Prompt:
In your copy, include no images and return each entry exactly as written.

Records supplied:
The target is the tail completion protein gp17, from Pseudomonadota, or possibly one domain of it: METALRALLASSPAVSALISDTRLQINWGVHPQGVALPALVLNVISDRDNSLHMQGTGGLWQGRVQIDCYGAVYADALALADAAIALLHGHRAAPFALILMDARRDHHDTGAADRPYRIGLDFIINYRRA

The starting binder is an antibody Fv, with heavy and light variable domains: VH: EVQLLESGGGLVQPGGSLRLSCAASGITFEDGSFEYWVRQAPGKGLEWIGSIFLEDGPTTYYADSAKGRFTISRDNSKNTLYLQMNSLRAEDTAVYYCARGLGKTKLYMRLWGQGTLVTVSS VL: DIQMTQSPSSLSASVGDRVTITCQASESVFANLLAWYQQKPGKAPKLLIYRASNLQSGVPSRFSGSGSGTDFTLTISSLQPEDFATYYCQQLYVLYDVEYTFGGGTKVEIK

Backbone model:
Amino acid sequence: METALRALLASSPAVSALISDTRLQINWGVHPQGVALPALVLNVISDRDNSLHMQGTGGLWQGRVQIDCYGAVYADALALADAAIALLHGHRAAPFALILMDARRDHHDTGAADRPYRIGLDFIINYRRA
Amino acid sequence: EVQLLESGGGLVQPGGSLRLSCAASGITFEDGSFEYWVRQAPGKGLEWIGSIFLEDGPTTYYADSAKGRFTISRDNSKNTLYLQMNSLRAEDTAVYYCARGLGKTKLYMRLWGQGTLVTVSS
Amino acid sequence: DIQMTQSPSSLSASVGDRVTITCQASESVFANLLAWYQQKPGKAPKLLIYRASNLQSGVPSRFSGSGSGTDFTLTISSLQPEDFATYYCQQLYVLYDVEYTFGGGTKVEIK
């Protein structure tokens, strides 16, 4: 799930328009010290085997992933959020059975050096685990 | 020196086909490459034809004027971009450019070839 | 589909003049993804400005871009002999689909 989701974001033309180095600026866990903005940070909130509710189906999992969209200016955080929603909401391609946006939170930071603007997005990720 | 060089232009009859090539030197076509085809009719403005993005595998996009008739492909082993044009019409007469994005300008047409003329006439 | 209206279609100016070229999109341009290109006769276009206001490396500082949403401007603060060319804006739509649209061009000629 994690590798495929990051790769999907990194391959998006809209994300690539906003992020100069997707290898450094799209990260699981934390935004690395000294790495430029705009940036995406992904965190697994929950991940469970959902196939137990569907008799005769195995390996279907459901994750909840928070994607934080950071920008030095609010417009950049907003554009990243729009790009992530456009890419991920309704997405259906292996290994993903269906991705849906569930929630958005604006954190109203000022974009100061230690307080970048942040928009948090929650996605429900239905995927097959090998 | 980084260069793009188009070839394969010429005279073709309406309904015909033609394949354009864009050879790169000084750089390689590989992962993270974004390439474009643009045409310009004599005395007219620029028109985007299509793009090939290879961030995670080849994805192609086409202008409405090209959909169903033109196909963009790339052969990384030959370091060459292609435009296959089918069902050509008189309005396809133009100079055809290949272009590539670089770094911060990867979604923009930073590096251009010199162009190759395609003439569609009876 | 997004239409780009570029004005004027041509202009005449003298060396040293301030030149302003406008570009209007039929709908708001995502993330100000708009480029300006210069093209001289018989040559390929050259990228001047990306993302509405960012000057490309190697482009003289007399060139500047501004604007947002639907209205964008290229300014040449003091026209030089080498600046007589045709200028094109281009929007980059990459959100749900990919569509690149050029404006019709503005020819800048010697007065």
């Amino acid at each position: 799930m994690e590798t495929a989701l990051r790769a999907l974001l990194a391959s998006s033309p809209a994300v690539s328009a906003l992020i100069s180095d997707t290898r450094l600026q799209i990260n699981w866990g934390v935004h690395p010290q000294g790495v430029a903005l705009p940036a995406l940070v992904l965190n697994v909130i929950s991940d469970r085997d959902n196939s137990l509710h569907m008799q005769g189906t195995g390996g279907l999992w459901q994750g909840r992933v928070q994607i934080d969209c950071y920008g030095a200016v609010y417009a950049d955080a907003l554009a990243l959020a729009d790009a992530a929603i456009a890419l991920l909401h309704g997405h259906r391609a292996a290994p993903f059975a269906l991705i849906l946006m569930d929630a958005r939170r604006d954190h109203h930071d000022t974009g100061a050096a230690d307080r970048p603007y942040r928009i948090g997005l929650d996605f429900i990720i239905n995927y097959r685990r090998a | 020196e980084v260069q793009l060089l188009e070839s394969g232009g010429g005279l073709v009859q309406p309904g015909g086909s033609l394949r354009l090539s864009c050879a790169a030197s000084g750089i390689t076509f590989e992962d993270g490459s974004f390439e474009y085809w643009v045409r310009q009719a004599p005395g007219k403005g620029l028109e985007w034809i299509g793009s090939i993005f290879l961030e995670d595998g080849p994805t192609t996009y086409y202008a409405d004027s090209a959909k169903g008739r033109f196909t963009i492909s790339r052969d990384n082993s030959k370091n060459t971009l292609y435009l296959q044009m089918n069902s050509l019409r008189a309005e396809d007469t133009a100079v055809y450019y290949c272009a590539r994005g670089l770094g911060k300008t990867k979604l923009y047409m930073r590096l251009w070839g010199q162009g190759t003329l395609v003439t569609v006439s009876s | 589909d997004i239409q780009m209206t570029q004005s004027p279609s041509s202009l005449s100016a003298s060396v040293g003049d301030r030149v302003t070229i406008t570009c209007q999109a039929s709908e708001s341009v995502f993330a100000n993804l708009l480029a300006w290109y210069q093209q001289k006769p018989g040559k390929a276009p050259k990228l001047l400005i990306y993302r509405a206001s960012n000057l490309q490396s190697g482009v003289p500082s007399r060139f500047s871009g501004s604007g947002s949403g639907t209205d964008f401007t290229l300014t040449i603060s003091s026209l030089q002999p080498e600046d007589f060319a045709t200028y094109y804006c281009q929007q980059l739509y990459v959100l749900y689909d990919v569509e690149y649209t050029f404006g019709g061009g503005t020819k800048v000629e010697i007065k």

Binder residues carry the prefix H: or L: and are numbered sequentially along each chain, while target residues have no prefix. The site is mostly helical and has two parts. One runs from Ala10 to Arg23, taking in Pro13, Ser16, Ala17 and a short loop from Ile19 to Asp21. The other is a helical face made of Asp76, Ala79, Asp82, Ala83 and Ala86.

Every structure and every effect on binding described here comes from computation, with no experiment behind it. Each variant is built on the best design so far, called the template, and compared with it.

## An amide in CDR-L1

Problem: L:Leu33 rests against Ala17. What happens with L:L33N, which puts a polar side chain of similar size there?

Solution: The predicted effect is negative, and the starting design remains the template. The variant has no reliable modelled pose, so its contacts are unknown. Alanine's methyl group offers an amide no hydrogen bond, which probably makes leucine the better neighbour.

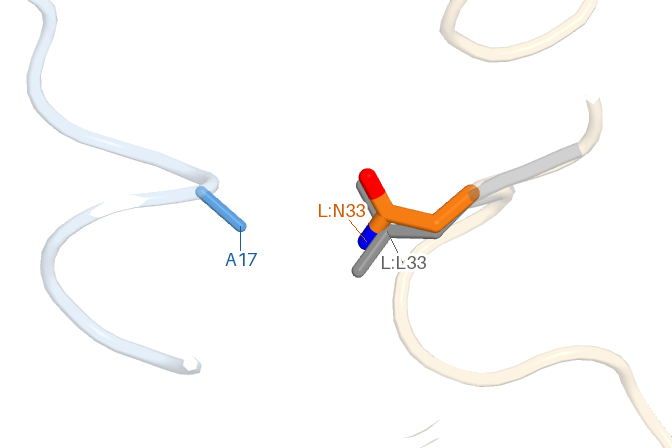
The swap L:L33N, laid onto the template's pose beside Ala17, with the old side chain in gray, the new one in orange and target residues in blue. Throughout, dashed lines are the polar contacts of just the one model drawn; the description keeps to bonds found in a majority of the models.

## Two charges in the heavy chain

Expected answer:
The target is the tail completion protein gp17, from Pseudomonadota, or possibly one domain of it: METALRALLASSPAVSALISDTRLQINWGVHPQGVALPALVLNVISDRDNSLHMQGTGGLWQGRVQIDCYGAVYADALALADAAIALLHGHRAAPFALILMDARRDHHDTGAADRPYRIGLDFIINYRRA

The starting binder is an antibody Fv, with heavy and light variable domains: VH: EVQLLESGGGLVQPGGSLRLSCAASGITFEDGSFEYWVRQAPGKGLEWIGSIFLEDGPTTYYADSAKGRFTISRDNSKNTLYLQMNSLRAEDTAVYYCARGLGKTKLYMRLWGQGTLVTVSS VL: DIQMTQSPSSLSASVGDRVTITCQASESVFANLLAWYQQKPGKAPKLLIYRASNLQSGVPSRFSGSGSGTDFTLTISSLQPEDFATYYCQQLYVLYDVEYTFGGGTKVEIK

Backbone model:
Amino acid sequence: METALRALLASSPAVSALISDTRLQINWGVHPQGVALPALVLNVISDRDNSLHMQGTGGLWQGRVQIDCYGAVYADALALADAAIALLHGHRAAPFALILMDARRDHHDTGAADRPYRIGLDFIINYRRA
Amino acid sequence: EVQLLESGGGLVQPGGSLRLSCAASGITFEDGSFEYWVRQAPGKGLEWIGSIFLEDGPTTYYADSAKGRFTISRDNSKNTLYLQMNSLRAEDTAVYYCARGLGKTKLYMRLWGQGTLVTVSS
Amino acid sequence: DIQMTQSPSSLSASVGDRVTITCQASESVFANLLAWYQQKPGKAPKLLIYRASNLQSGVPSRFSGSGSGTDFTLTISSLQPEDFATYYCQQLYVLYDVEYTFGGGTKVEIK
């Protein structure tokens, strides 16, 4: 799930328009010290085997992933959020059975050096685990 | 020196086909490459034809004027971009450019070839 | 589909003049993804400005871009002999689909 989701974001033309180095600026866990903005940070909130509710189906999992969209200016955080929603909401391609946006939170930071603007997005990720 | 060089232009009859090539030197076509085809009719403005993005595998996009008739492909082993044009019409007469994005300008047409003329006439 | 209206279609100016070229999109341009290109006769276009206001490396500082949403401007603060060319804006739509649209061009000629 994690590798495929990051790769999907990194391959998006809209994300690539906003992020100069997707290898450094799209990260699981934390935004690395000294790495430029705009940036995406992904965190697994929950991940469970959902196939137990569907008799005769195995390996279907459901994750909840928070994607934080950071920008030095609010417009950049907003554009990243729009790009992530456009890419991920309704997405259906292996290994993903269906991705849906569930929630958005604006954190109203000022974009100061230690307080970048942040928009948090929650996605429900239905995927097959090998 | 980084260069793009188009070839394969010429005279073709309406309904015909033609394949354009864009050879790169000084750089390689590989992962993270974004390439474009643009045409310009004599005395007219620029028109985007299509793009090939290879961030995670080849994805192609086409202008409405090209959909169903033109196909963009790339052969990384030959370091060459292609435009296959089918069902050509008189309005396809133009100079055809290949272009590539670089770094911060990867979604923009930073590096251009010199162009190759395609003439569609009876 | 997004239409780009570029004005004027041509202009005449003298060396040293301030030149302003406008570009209007039929709908708001995502993330100000708009480029300006210069093209001289018989040559390929050259990228001047990306993302509405960012000057490309190697482009003289007399060139500047501004604007947002639907209205964008290229300014040449003091026209030089080498600046007589045709200028094109281009929007980059990459959100749900990919569509690149050029404006019709503005020819800048010697007065």
């Amino acid at each position: 799930m994690e590798t495929a989701l990051r790769a999907l974001l990194a391959s998006s033309p809209a994300v690539s328009a906003l992020i100069s180095d997707t290898r450094l600026q799209i990260n699981w866990g934390v935004h690395p010290q000294g790495v430029a903005l705009p940036a995406l940070v992904l965190n697994v909130i929950s991940d469970r085997d959902n196939s137990l509710h569907m008799q005769g189906t195995g390996g279907l999992w459901q994750g909840r992933v928070q994607i934080d969209c950071y920008g030095a200016v609010y417009a950049d955080a907003l554009a990243l959020a729009d790009a992530a929603i456009a890419l991920l909401h309704g997405h259906r391609a292996a290994p993903f059975a269906l991705i849906l946006m569930d929630a958005r939170r604006d954190h109203h930071d000022t974009g100061a050096a230690d307080r970048p603007y942040r928009i948090g997005l929650d996605f429900i990720i239905n995927y097959r685990r090998a | 020196e980084v260069q793009l060089l188009e070839s394969g232009g010429g005279l073709v009859q309406p309904g015909g086909s033609l394949r354009l090539s864009c050879a790169a030197s000084g750089i390689t076509f590989e992962d993270g490459s974004f390439e474009y085809w643009v045409r310009q009719a004599p005395g007219k403005g620029l028109e985007w034809i299509g793009s090939i993005f290879l961030e995670d595998g080849p994805t192609t996009y086409y202008a409405d004027s090209a959909k169903g008739r033109f196909t963009i492909s790339r052969d990384n082993s030959k370091n060459t971009l292609y435009l296959q044009m089918n069902s050509l019409r008189a309005e396809d007469t133009a100079v055809y450019y290949c272009a590539r994005g670089l770094g911060k300008t990867k979604l923009y047409m930073r590096l251009w070839g010199q162009g190759t003329l395609v003439t569609v006439s009876s | 589909d997004i239409q780009m209206t570029q004005s004027p279609s041509s202009l005449s100016a003298s060396v040293g003049d301030r030149v302003t070229i406008t570009c209007q999109a039929s709908e708001s341009v995502f993330a100000n993804l708009l480029a300006w290109y210069q093209q001289k006769p018989g040559k390929a276009p050259k990228l001047l400005i990306y993302r509405a206001s960012n000057l490309q490396s190697g482009v003289p500082s007399r060139f500047s871009g501004s604007g947002s949403g639907t209205d964008f401007t290229l300014t040449i603060s003091s026209l030089q002999p080498e600046d007589f060319a045709t200028y094109y804006c281009q929007q980059l739509y990459v959100l749900y689909d990919v569509e690149y649209t050029f404006g019709g061009g503005t020819k800048v000629e010697i007065k």

Binder residues carry the prefix H: or L: and are numbered sequentially along each chain, while target residues have no prefix. The site is mostly helical and has two parts. One runs from Ala10 to Arg23, taking in Pro13, Ser16, Ala17 and a short loop from Ile19 to Asp21. The other is a helical face made of Asp76, Ala79, Asp82, Ala83 and Ala86.

Every structure and every effect on binding described here comes from computation, with no experiment behind it. Each variant is built on the best design so far, called the template, and compared with it.

## An amide in CDR-L1

Problem: L:Leu33 rests against Ala17. What happens with L:L33N, which puts a polar side chain of similar size there?

Solution: The predicted effect is negative, and the starting design remains the template. The variant has no reliable modelled pose, so its contacts are unknown. Alanine's methyl group offers an amide no hydrogen bond, which probably makes leucine the better neighbour.

The swap L:L33N, laid onto the template's pose beside Ala17, with the old side chain in gray, the new one in orange and target residues in blue. Throughout, dashed lines are the polar contacts of just the one model drawn; the description keeps to bonds found in a majority of the models.

## Two charges in the heavy chain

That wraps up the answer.